Aim of the exercise
Reproduce only what runs from the line containing "D2T is shown with target Asn49 and Gln50." to the line containing "Q: What is the effect of E9M, in" in the records below, inclusive. Keep it exact, and keep the pictures out.

Input

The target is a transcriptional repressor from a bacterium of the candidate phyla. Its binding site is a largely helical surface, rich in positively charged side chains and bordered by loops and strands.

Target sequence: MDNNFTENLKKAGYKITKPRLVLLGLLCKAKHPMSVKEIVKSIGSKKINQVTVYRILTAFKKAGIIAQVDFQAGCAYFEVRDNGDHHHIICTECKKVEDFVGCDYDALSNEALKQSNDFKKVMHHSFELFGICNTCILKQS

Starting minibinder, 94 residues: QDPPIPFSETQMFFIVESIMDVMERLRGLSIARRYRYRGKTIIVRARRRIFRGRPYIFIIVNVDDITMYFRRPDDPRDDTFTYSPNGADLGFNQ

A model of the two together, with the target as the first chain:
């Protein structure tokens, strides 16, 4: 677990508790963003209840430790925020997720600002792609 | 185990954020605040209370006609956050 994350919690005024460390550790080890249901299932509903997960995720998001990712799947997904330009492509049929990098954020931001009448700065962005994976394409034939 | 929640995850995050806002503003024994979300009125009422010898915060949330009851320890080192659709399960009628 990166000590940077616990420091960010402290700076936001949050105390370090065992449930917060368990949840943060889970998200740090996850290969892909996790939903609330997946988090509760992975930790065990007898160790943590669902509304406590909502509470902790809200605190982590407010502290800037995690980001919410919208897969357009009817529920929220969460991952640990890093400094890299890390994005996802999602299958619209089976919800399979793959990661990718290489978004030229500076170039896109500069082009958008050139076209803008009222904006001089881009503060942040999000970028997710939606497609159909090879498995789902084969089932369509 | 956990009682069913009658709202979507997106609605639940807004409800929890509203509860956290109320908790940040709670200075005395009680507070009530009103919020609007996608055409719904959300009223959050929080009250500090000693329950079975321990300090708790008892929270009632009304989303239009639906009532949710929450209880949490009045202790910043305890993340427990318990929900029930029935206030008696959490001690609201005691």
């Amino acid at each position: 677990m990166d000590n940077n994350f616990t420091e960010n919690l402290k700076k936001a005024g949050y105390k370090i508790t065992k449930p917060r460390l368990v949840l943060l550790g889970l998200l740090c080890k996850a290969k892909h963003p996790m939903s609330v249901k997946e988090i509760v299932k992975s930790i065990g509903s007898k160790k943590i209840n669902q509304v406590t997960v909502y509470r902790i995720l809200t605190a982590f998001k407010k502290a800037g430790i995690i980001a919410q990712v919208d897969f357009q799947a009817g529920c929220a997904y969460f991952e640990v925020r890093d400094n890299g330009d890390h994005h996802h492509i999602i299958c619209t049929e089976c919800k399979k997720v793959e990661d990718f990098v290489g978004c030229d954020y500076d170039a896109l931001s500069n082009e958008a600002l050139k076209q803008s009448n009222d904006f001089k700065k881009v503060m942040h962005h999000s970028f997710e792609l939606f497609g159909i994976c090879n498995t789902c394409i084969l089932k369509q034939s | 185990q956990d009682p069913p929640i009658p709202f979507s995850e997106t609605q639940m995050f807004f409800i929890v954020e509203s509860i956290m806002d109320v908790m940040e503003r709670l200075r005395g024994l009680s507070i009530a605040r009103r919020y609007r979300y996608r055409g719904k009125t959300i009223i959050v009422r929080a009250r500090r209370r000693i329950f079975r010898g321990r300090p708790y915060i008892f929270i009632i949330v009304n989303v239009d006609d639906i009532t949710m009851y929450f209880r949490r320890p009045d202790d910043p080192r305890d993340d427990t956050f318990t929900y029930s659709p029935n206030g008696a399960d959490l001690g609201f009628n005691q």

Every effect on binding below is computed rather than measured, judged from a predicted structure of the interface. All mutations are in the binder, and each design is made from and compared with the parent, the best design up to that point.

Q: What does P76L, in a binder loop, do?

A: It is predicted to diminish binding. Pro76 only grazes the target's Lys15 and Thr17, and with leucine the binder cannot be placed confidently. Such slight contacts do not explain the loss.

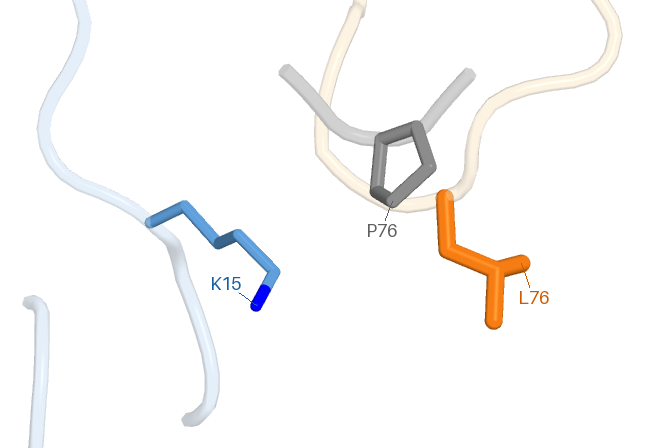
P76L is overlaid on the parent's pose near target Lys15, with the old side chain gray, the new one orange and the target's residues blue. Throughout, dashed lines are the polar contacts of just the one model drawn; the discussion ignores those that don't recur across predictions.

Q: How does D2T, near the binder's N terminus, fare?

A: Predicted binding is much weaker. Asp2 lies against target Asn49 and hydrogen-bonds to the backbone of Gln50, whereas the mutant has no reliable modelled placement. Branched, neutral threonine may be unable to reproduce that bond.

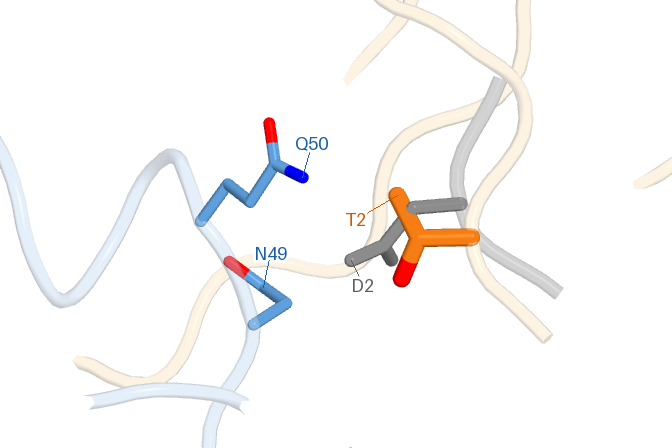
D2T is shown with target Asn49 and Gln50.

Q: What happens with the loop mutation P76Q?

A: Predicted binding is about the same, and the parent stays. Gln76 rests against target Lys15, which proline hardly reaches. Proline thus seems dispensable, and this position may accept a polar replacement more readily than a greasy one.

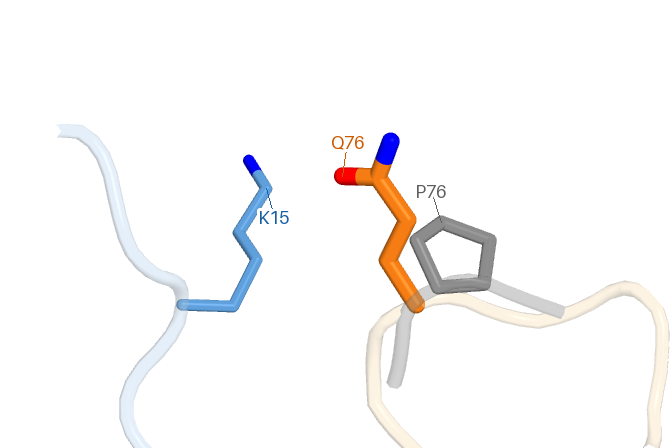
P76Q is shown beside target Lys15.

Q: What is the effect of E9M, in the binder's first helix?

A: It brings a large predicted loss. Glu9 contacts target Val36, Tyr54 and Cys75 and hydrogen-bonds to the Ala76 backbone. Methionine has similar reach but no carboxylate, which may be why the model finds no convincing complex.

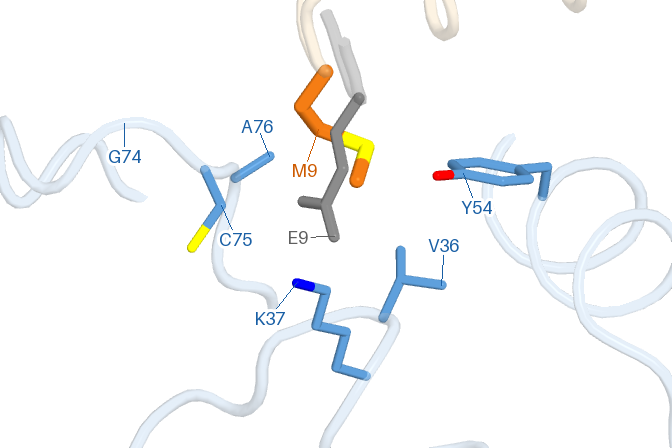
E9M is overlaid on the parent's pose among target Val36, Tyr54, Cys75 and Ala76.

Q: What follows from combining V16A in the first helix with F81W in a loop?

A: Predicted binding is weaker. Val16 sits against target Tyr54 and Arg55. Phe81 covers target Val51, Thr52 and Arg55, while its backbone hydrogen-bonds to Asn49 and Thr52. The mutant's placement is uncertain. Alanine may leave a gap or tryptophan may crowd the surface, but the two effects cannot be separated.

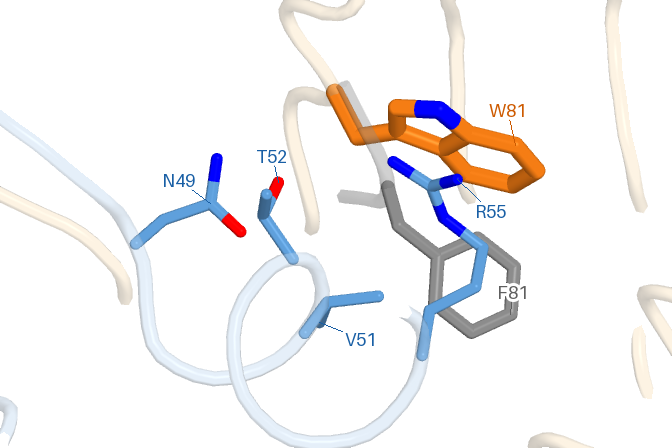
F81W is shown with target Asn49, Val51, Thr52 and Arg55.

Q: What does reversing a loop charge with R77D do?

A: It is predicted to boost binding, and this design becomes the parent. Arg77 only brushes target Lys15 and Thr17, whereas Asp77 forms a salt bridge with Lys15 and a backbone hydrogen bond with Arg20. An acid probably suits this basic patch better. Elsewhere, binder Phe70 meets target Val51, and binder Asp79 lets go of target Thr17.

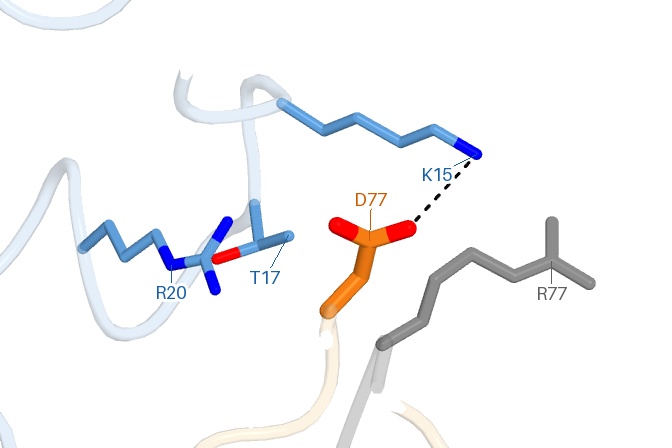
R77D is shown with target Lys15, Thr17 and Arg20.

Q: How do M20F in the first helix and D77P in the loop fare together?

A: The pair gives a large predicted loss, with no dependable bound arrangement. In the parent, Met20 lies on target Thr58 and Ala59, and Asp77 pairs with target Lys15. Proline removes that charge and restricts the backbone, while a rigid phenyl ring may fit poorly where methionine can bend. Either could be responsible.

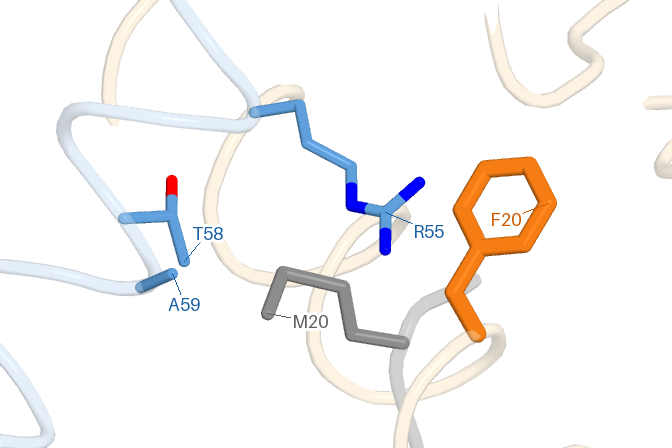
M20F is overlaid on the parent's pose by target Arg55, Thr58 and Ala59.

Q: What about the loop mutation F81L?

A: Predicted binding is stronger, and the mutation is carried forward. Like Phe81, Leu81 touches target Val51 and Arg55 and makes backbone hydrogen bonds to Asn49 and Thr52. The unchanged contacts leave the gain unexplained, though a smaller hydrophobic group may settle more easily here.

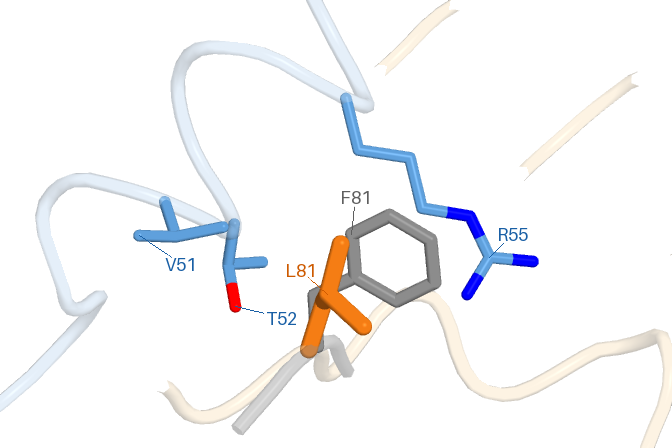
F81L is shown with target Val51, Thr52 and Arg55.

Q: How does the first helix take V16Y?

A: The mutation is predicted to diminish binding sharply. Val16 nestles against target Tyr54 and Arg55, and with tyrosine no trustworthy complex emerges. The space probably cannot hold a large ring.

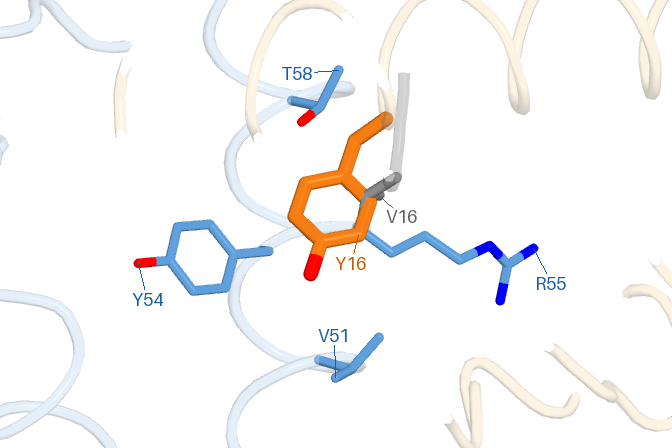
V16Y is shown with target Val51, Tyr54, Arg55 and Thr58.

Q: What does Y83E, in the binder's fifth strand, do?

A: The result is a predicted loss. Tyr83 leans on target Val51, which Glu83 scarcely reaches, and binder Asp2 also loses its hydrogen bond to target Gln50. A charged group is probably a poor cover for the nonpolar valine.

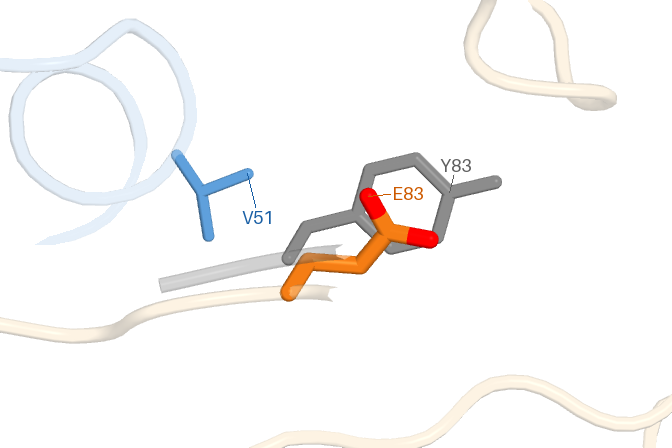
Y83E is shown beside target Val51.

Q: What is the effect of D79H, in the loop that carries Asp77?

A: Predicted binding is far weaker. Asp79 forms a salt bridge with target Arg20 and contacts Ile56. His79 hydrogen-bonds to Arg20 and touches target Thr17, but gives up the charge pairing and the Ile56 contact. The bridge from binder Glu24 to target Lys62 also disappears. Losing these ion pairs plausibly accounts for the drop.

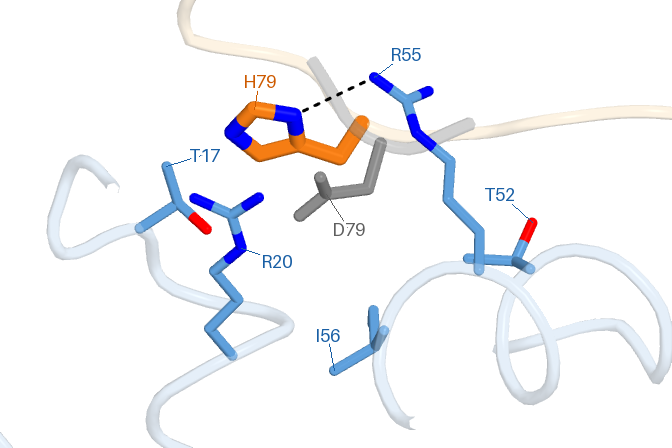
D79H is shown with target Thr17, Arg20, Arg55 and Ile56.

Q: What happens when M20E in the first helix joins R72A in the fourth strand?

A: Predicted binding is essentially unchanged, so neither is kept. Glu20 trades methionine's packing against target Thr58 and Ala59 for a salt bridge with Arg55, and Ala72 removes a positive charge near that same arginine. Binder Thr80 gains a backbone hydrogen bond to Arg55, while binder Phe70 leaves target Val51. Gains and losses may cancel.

Completed task
D2T is shown with target Asn49 and Gln50.

Q: What happens with the loop mutation P76Q?

A: Predicted binding is about the same, and the parent stays. Gln76 rests against target Lys15, which proline hardly reaches. Proline thus seems dispensable, and this position may accept a polar replacement more readily than a greasy one.

P76Q is shown beside target Lys15.

Q: What is the effect of E9M, in the binder's first helix?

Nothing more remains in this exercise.